Instructions to follow
Give back exactly the stretch of data below from the line holding "# Designing a" through the line holding "The predicted pose", both ends included, and leave the remaining lines out.

Exercise material

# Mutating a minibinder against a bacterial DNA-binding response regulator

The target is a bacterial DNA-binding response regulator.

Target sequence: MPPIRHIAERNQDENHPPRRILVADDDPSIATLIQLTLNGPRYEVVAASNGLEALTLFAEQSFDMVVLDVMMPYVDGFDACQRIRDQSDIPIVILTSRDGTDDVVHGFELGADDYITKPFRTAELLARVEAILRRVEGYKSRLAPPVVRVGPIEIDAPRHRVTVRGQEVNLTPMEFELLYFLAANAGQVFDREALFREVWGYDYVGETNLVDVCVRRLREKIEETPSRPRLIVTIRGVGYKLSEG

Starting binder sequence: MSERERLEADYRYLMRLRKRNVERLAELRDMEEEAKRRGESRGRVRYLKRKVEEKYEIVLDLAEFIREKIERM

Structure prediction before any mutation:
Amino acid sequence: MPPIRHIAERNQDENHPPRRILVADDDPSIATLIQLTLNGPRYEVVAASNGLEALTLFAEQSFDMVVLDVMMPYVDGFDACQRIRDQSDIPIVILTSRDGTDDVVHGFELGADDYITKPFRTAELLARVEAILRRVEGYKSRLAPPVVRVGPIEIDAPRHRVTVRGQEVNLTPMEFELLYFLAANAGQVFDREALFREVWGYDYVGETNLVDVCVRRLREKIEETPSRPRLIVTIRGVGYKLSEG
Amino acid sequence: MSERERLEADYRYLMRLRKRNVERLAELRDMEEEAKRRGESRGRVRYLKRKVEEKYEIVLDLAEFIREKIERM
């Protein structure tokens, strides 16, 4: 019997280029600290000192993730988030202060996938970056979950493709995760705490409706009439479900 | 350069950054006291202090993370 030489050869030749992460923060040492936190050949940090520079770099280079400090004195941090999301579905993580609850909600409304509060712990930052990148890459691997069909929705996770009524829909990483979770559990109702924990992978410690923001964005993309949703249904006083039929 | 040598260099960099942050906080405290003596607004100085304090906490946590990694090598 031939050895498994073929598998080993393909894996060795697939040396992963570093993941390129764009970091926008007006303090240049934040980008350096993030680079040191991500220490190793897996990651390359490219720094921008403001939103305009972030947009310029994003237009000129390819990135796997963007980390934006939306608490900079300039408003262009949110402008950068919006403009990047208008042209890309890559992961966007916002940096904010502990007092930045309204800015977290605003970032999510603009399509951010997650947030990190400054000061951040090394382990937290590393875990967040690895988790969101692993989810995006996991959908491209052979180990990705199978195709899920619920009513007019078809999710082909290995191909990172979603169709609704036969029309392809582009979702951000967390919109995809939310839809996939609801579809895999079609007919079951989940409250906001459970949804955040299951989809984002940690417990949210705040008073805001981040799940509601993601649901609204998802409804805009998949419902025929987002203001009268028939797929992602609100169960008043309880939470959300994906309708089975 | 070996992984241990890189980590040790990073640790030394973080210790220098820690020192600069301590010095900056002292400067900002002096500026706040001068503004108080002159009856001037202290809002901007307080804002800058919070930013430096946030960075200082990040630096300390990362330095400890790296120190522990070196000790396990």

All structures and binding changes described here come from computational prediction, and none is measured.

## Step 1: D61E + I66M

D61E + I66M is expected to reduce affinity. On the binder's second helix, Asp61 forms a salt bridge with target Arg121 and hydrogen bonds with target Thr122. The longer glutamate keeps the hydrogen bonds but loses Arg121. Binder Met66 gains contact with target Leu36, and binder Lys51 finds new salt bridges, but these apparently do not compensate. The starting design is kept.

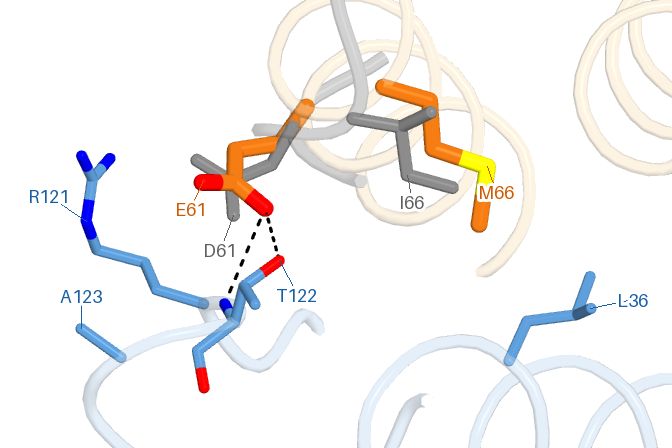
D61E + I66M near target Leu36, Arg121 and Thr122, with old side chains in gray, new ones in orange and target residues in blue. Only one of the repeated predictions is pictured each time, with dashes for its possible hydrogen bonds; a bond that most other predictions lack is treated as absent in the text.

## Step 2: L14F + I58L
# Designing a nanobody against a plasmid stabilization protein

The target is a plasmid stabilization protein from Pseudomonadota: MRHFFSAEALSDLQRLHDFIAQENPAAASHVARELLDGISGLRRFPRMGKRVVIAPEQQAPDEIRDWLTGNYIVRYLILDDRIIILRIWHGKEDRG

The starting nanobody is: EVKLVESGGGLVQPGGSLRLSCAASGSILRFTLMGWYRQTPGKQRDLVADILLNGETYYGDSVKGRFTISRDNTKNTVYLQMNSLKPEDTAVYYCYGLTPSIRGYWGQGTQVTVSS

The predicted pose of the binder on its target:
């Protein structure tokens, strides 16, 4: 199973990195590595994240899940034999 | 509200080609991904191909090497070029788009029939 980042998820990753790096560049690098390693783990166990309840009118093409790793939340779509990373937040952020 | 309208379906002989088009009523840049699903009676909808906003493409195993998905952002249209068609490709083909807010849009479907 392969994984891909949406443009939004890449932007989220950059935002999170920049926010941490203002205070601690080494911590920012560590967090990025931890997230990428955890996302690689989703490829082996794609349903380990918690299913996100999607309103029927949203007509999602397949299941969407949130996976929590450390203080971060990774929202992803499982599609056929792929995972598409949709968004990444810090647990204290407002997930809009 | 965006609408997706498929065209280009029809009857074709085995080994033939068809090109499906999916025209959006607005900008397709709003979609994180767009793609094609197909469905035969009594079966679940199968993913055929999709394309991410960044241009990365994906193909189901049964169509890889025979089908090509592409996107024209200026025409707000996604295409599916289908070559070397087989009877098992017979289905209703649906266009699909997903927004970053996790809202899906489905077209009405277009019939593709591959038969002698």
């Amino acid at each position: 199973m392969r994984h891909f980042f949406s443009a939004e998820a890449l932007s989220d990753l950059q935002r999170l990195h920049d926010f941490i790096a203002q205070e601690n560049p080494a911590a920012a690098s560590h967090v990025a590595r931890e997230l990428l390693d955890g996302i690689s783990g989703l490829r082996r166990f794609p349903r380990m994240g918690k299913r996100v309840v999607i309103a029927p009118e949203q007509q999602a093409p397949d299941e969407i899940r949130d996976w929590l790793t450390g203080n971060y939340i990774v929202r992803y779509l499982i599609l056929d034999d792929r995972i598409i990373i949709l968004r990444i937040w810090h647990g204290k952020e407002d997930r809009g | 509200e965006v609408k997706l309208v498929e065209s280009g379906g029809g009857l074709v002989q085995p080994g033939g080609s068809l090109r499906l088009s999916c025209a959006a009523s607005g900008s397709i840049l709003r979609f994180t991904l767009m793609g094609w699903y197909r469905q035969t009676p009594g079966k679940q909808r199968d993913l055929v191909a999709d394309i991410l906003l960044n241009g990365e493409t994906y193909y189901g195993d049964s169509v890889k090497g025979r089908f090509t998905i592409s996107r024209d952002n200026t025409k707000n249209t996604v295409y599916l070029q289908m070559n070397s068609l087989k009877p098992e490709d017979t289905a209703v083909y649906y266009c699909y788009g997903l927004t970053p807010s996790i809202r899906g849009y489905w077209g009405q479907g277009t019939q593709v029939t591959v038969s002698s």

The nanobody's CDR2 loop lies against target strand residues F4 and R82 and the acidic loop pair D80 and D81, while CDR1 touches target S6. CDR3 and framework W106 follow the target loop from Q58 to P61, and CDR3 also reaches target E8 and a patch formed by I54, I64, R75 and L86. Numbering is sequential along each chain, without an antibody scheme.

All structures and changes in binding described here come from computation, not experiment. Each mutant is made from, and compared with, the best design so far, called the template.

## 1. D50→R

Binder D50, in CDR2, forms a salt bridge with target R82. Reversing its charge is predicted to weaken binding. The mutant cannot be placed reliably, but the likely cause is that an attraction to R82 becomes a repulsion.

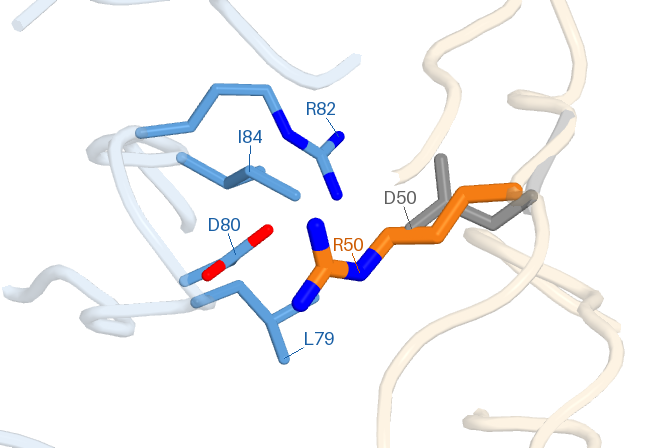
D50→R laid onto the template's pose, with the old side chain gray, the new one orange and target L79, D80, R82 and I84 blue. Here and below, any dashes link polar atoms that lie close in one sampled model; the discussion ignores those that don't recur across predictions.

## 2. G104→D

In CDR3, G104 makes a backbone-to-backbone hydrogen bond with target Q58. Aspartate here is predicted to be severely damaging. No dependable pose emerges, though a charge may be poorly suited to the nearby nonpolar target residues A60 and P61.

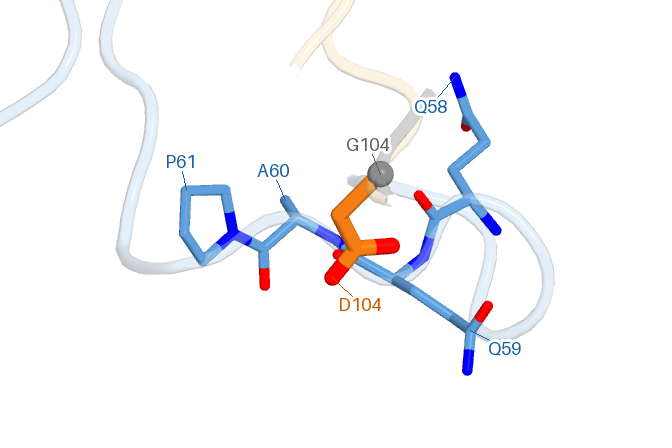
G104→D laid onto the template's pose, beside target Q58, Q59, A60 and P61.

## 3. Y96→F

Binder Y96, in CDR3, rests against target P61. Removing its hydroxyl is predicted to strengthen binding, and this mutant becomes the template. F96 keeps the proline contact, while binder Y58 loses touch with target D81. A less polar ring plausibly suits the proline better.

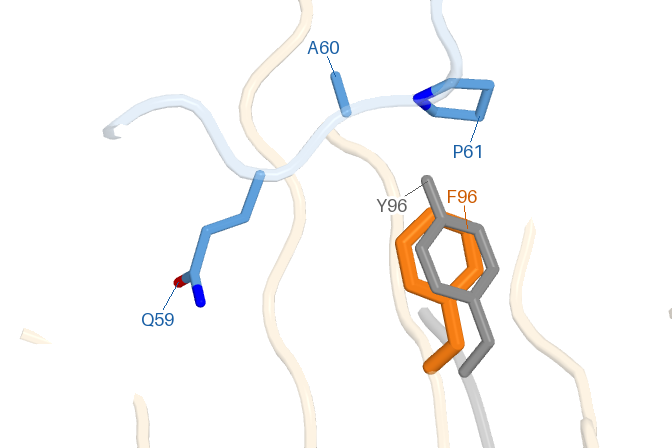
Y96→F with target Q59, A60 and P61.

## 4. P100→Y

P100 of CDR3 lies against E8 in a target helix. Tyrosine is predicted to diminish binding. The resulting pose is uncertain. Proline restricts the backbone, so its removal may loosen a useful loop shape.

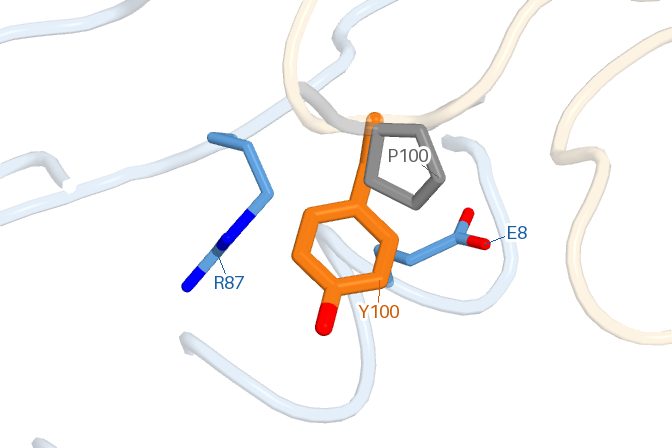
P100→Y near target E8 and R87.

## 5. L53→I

Written reply
# Designing a nanobody against a plasmid stabilization protein

The target is a plasmid stabilization protein from Pseudomonadota: MRHFFSAEALSDLQRLHDFIAQENPAAASHVARELLDGISGLRRFPRMGKRVVIAPEQQAPDEIRDWLTGNYIVRYLILDDRIIILRIWHGKEDRG

The starting nanobody is: EVKLVESGGGLVQPGGSLRLSCAASGSILRFTLMGWYRQTPGKQRDLVADILLNGETYYGDSVKGRFTISRDNTKNTVYLQMNSLKPEDTAVYYCYGLTPSIRGYWGQGTQVTVSS

The predicted pose of the binder on its target:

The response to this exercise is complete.